### [Activity]
Leave every image out, and print the remaining lines below exactly.

### [Data extract]
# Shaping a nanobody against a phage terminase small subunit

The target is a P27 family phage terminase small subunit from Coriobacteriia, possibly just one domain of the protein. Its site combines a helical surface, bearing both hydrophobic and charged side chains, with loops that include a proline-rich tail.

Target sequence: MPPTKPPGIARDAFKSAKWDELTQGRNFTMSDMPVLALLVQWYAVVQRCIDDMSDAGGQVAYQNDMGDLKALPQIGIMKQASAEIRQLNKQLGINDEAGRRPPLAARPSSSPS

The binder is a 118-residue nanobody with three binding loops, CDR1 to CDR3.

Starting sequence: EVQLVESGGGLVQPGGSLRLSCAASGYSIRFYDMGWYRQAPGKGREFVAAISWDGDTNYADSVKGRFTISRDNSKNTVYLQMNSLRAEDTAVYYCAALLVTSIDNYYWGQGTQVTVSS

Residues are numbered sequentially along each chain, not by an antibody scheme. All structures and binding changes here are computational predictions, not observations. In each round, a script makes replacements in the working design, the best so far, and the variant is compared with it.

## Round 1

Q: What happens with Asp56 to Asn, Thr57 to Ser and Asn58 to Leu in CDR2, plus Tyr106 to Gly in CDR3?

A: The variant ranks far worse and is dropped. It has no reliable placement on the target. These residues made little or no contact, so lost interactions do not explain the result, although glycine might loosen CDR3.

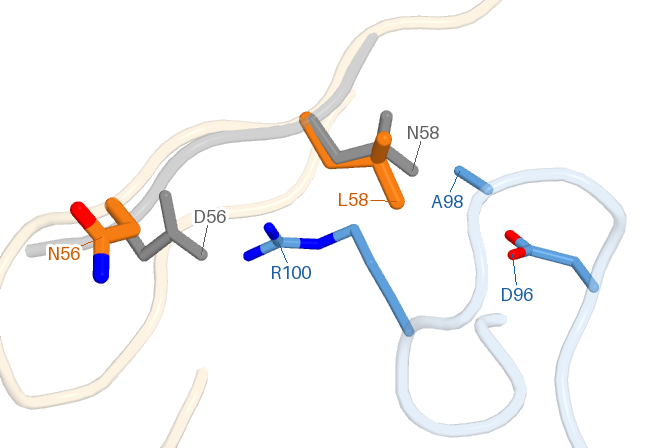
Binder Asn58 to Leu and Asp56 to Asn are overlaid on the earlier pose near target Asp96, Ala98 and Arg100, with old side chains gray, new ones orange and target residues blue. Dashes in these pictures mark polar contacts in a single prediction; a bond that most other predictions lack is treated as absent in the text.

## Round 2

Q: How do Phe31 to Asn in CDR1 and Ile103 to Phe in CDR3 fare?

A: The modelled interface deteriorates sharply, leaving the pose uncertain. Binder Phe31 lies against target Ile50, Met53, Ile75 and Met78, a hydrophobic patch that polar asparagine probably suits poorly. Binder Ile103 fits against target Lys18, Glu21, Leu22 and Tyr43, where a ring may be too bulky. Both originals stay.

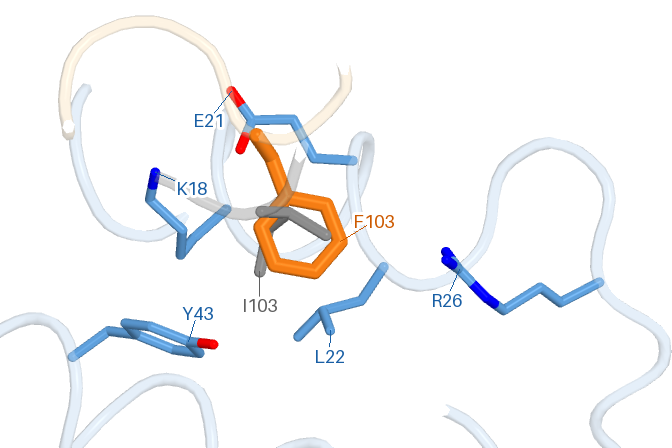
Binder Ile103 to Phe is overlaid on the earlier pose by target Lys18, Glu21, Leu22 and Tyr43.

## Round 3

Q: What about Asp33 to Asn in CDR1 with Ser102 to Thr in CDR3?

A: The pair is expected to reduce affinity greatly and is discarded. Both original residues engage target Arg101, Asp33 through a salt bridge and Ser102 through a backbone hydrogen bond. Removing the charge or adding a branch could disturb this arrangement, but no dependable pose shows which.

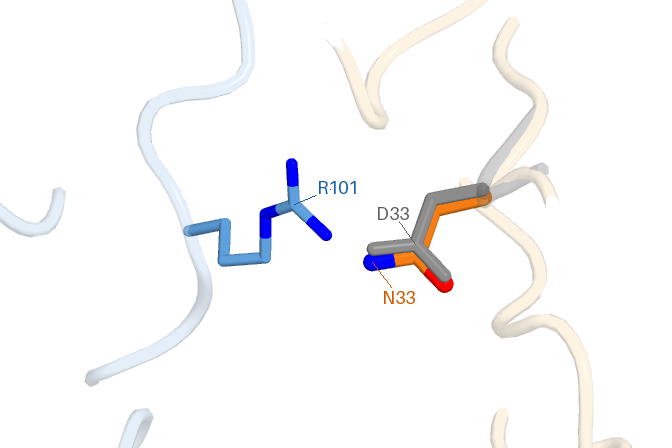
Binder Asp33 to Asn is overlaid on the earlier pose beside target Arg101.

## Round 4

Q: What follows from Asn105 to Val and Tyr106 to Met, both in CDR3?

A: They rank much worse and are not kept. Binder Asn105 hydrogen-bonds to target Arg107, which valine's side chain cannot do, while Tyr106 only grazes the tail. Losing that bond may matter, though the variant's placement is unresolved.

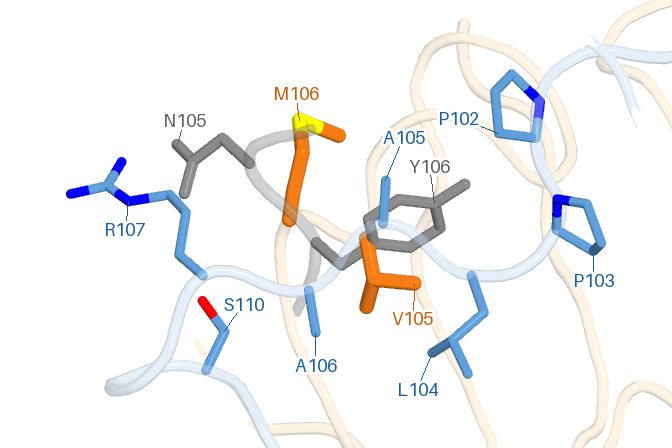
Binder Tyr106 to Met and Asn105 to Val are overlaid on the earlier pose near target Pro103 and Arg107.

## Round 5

### [Answer to the problem]
# Shaping a nanobody against a phage terminase small subunit

The target is a P27 family phage terminase small subunit from Coriobacteriia, possibly just one domain of the protein. Its site combines a helical surface, bearing both hydrophobic and charged side chains, with loops that include a proline-rich tail.

Target sequence: MPPTKPPGIARDAFKSAKWDELTQGRNFTMSDMPVLALLVQWYAVVQRCIDDMSDAGGQVAYQNDMGDLKALPQIGIMKQASAEIRQLNKQLGINDEAGRRPPLAARPSSSPS

The binder is a 118-residue nanobody with three binding loops, CDR1 to CDR3.

Starting sequence: EVQLVESGGGLVQPGGSLRLSCAASGYSIRFYDMGWYRQAPGKGREFVAAISWDGDTNYADSVKGRFTISRDNSKNTVYLQMNSLRAEDTAVYYCAALLVTSIDNYYWGQGTQVTVSS

Residues are numbered sequentially along each chain, not by an antibody scheme. All structures and binding changes here are computational predictions, not observations. In each round, a script makes replacements in the working design, the best so far, and the variant is compared with it.

## Round 1

Q: What happens with Asp56 to Asn, Thr57 to Ser and Asn58 to Leu in CDR2, plus Tyr106 to Gly in CDR3?

A: The variant ranks far worse and is dropped. It has no reliable placement on the target. These residues made little or no contact, so lost interactions do not explain the result, although glycine might loosen CDR3.

Binder Asn58 to Leu and Asp56 to Asn are overlaid on the earlier pose near target Asp96, Ala98 and Arg100, with old side chains gray, new ones orange and target residues blue. Dashes in these pictures mark polar contacts in a single prediction; a bond that most other predictions lack is treated as absent in the text.

## Round 2

Q: How do Phe31 to Asn in CDR1 and Ile103 to Phe in CDR3 fare?

A: The modelled interface deteriorates sharply, leaving the pose uncertain. Binder Phe31 lies against target Ile50, Met53, Ile75 and Met78, a hydrophobic patch that polar asparagine probably suits poorly. Binder Ile103 fits against target Lys18, Glu21, Leu22 and Tyr43, where a ring may be too bulky. Both originals stay.

Binder Ile103 to Phe is overlaid on the earlier pose by target Lys18, Glu21, Leu22 and Tyr43.

## Round 3

Q: What about Asp33 to Asn in CDR1 with Ser102 to Thr in CDR3?

A: The pair is expected to reduce affinity greatly and is discarded. Both original residues engage target Arg101, Asp33 through a salt bridge and Ser102 through a backbone hydrogen bond. Removing the charge or adding a branch could disturb this arrangement, but no dependable pose shows which.

Binder Asp33 to Asn is overlaid on the earlier pose beside target Arg101.

## Round 4

Q: What follows from Asn105 to Val and Tyr106 to Met, both in CDR3?

A: They rank much worse and are not kept. Binder Asn105 hydrogen-bonds to target Arg107, which valine's side chain cannot do, while Tyr106 only grazes the tail. Losing that bond may matter, though the variant's placement is unresolved.

Binder Tyr106 to Met and Asn105 to Val are overlaid on the earlier pose near target Pro103 and Arg107.

## Round 5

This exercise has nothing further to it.